Labile carbon input and temperature effects on soil organic matter turnover in subtropical forests

Abstract

The objective of this study was to assess the effects of labile organic carbon (LOC) input on the dynamic turnover of soil organic matter (SOM) with temperature in subtropical forests. Soil samples were collected from three subtropical forests: an evergreen broadleaf forest, a mixed pine and broadleaf forest, and a pine forest. To simulate LOC inputs, soil samples were supplemented with 13C-glucose at levels of 0, 0.2, 0.6, and 1.2 mg C g−1 soil. The soils with the LOC treatments were incubated for six weeks at temperatures of 15, 25, and 35 °C. Results showed that the increase in LOC inputs reduced the priming effects of SOM decomposition significantly, whereas native SOM mineralization increased with temperature.

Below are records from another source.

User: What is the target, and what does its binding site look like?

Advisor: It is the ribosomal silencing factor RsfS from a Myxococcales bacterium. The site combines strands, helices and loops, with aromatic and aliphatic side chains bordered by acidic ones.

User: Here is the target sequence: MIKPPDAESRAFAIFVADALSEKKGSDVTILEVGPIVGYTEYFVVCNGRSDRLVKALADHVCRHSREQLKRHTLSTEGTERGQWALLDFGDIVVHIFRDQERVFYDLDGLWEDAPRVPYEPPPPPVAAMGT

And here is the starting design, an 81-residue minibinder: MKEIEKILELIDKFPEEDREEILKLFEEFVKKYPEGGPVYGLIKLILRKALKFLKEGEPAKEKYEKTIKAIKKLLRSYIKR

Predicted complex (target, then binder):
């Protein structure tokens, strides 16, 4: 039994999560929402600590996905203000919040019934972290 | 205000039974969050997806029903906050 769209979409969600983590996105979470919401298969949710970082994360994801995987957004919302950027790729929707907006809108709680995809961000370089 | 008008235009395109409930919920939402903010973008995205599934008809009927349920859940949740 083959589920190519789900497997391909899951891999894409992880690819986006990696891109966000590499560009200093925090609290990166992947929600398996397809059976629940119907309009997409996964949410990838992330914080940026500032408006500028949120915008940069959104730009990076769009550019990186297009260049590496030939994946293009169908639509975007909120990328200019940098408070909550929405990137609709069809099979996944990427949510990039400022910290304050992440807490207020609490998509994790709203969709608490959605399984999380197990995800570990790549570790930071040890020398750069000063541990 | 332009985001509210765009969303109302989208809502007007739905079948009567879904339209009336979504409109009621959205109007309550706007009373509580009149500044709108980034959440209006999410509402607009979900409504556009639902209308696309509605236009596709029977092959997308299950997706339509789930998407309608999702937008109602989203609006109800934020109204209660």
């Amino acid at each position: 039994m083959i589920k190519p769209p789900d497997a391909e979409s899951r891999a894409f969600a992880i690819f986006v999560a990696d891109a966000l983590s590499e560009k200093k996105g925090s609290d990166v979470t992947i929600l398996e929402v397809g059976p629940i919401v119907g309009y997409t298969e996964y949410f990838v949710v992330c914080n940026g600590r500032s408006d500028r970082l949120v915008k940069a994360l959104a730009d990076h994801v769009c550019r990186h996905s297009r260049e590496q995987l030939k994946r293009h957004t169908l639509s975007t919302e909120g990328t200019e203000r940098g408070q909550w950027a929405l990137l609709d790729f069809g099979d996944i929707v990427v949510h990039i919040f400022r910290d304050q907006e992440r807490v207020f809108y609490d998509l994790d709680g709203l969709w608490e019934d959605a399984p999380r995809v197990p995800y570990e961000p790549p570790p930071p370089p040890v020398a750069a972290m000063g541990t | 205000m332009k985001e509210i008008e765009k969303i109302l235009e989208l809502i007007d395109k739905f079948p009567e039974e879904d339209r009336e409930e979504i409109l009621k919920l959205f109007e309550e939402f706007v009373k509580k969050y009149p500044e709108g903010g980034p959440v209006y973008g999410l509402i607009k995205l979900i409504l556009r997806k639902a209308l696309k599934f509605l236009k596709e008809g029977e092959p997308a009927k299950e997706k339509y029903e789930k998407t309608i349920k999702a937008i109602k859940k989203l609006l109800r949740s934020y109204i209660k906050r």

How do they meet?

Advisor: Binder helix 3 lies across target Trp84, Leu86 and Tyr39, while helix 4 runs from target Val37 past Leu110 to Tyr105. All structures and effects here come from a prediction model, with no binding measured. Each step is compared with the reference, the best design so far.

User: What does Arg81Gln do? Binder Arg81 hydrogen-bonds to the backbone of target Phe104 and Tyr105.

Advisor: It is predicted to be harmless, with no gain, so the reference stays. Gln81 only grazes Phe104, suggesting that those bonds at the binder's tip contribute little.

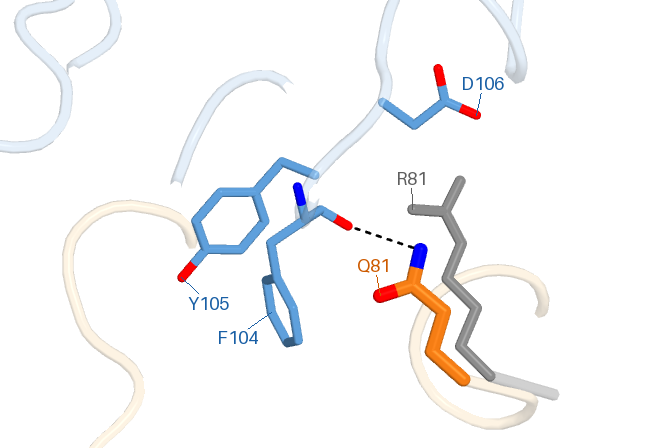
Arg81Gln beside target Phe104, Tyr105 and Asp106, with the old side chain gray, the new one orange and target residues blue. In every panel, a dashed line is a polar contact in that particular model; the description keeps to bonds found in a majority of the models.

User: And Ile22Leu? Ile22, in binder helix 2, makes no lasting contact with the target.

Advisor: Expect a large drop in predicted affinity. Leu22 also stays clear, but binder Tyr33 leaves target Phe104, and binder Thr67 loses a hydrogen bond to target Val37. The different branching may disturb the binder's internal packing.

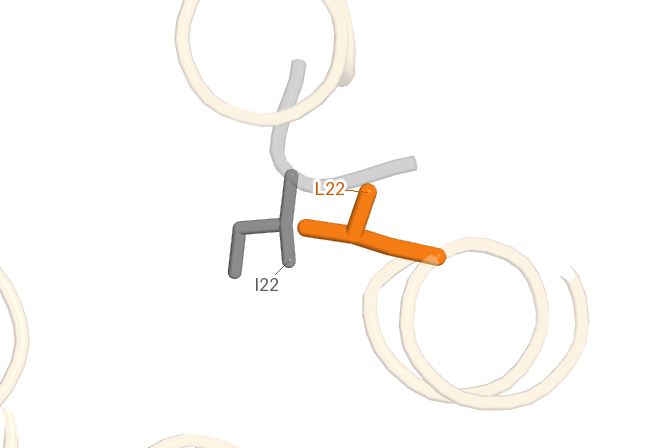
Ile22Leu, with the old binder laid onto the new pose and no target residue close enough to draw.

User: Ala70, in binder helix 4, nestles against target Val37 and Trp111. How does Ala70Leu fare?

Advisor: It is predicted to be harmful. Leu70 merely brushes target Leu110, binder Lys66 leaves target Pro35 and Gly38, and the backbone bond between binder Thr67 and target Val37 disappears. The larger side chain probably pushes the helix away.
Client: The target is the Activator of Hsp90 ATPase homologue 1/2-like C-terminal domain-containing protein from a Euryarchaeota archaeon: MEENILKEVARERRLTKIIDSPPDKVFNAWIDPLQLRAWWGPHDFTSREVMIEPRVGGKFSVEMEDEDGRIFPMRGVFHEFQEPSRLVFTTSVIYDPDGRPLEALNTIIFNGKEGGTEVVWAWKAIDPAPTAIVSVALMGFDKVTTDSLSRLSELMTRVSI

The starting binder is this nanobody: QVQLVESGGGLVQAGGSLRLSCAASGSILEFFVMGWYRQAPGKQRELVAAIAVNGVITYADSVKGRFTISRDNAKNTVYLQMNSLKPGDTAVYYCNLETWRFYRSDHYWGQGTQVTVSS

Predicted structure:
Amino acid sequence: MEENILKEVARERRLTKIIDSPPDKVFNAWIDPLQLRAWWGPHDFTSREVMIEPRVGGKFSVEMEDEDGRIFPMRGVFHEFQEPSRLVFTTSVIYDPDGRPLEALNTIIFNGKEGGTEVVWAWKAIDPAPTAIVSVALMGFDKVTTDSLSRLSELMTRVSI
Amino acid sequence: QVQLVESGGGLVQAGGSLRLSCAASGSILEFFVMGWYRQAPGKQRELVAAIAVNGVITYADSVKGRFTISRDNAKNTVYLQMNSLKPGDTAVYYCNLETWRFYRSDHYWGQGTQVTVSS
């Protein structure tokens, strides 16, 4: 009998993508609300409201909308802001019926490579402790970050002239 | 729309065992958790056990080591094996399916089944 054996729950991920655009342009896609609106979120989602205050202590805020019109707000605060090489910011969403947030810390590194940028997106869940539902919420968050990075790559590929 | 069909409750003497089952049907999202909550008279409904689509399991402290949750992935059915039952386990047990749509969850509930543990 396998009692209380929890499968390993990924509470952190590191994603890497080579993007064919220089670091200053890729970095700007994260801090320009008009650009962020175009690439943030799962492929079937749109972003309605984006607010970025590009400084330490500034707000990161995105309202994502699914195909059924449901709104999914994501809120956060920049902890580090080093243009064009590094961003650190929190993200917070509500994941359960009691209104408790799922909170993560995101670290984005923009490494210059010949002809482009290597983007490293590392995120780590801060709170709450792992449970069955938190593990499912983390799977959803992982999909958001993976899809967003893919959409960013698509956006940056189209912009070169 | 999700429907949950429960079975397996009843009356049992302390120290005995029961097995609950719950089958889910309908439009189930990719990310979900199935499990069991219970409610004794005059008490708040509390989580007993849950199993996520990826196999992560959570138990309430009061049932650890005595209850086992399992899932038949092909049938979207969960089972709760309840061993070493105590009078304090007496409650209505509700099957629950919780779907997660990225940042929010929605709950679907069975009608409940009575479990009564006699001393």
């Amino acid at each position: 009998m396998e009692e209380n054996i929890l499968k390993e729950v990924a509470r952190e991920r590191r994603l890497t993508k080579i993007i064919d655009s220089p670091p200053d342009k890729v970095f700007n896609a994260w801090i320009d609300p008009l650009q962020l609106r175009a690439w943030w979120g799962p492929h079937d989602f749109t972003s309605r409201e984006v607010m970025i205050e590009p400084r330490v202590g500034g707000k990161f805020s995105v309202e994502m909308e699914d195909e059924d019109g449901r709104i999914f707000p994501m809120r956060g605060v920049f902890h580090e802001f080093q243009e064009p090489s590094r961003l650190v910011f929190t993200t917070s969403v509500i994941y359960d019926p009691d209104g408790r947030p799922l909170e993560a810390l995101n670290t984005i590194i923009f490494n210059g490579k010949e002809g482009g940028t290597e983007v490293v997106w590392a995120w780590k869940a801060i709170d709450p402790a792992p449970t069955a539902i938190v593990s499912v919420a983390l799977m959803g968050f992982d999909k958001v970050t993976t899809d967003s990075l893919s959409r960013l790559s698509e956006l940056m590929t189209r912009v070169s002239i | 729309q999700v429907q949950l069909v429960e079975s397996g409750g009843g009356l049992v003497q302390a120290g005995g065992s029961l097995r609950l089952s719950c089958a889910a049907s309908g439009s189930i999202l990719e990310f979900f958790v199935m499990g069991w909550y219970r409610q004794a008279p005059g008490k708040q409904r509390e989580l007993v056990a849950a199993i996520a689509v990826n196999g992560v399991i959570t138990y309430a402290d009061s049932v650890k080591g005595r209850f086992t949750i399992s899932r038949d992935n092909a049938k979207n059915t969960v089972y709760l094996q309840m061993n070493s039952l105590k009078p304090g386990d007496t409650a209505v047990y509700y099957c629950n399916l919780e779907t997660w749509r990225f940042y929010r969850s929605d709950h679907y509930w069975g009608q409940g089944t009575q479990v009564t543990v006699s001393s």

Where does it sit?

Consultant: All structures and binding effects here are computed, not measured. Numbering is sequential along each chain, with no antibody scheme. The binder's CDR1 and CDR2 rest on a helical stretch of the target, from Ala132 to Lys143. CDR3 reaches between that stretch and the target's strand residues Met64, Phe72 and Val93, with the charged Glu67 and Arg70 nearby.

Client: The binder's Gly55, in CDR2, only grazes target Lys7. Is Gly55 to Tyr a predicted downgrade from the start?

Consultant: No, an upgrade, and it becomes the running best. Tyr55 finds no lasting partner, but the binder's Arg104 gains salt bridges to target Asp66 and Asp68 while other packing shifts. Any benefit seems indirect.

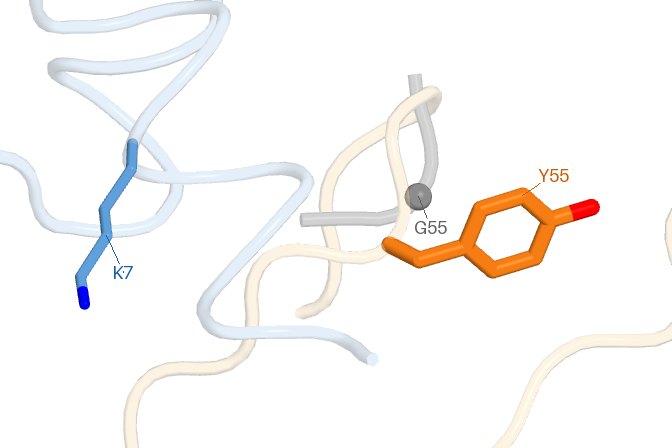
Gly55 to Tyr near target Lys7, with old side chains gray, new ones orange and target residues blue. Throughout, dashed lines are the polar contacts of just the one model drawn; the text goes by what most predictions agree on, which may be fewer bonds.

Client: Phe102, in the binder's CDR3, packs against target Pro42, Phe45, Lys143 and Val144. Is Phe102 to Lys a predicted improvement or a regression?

The preferential utilization of LOC by microorganisms reduced SOM decomposition, resulting in net SOC increases with LOC inputs. In the temperature range, the net increases in SOC with the LOC inputs were −0.19 to 0.56 mg C g−1 soil. Moreover, the LOC inputs aided microbial anabolism and promoted the formation of new mineral-associated organic matter and the aggregation of particulate organic matter, resulting in carbon sequestration. Among the forest soils, the soil with the highest organic carbon content, total nitrogen, and carbon to nitrogen ratio (i.e., the mixed forest soil) had the lowest priming effects and was the most conducive to net carbon increase. The priming and carbon sequestration caused by the LOC inputs were not sensitive to temperature changes. Our findings suggest that the increase in the supply of LOC has the potential to alleviate SOM decomposition and increase carbon storage in subtropical forest soils.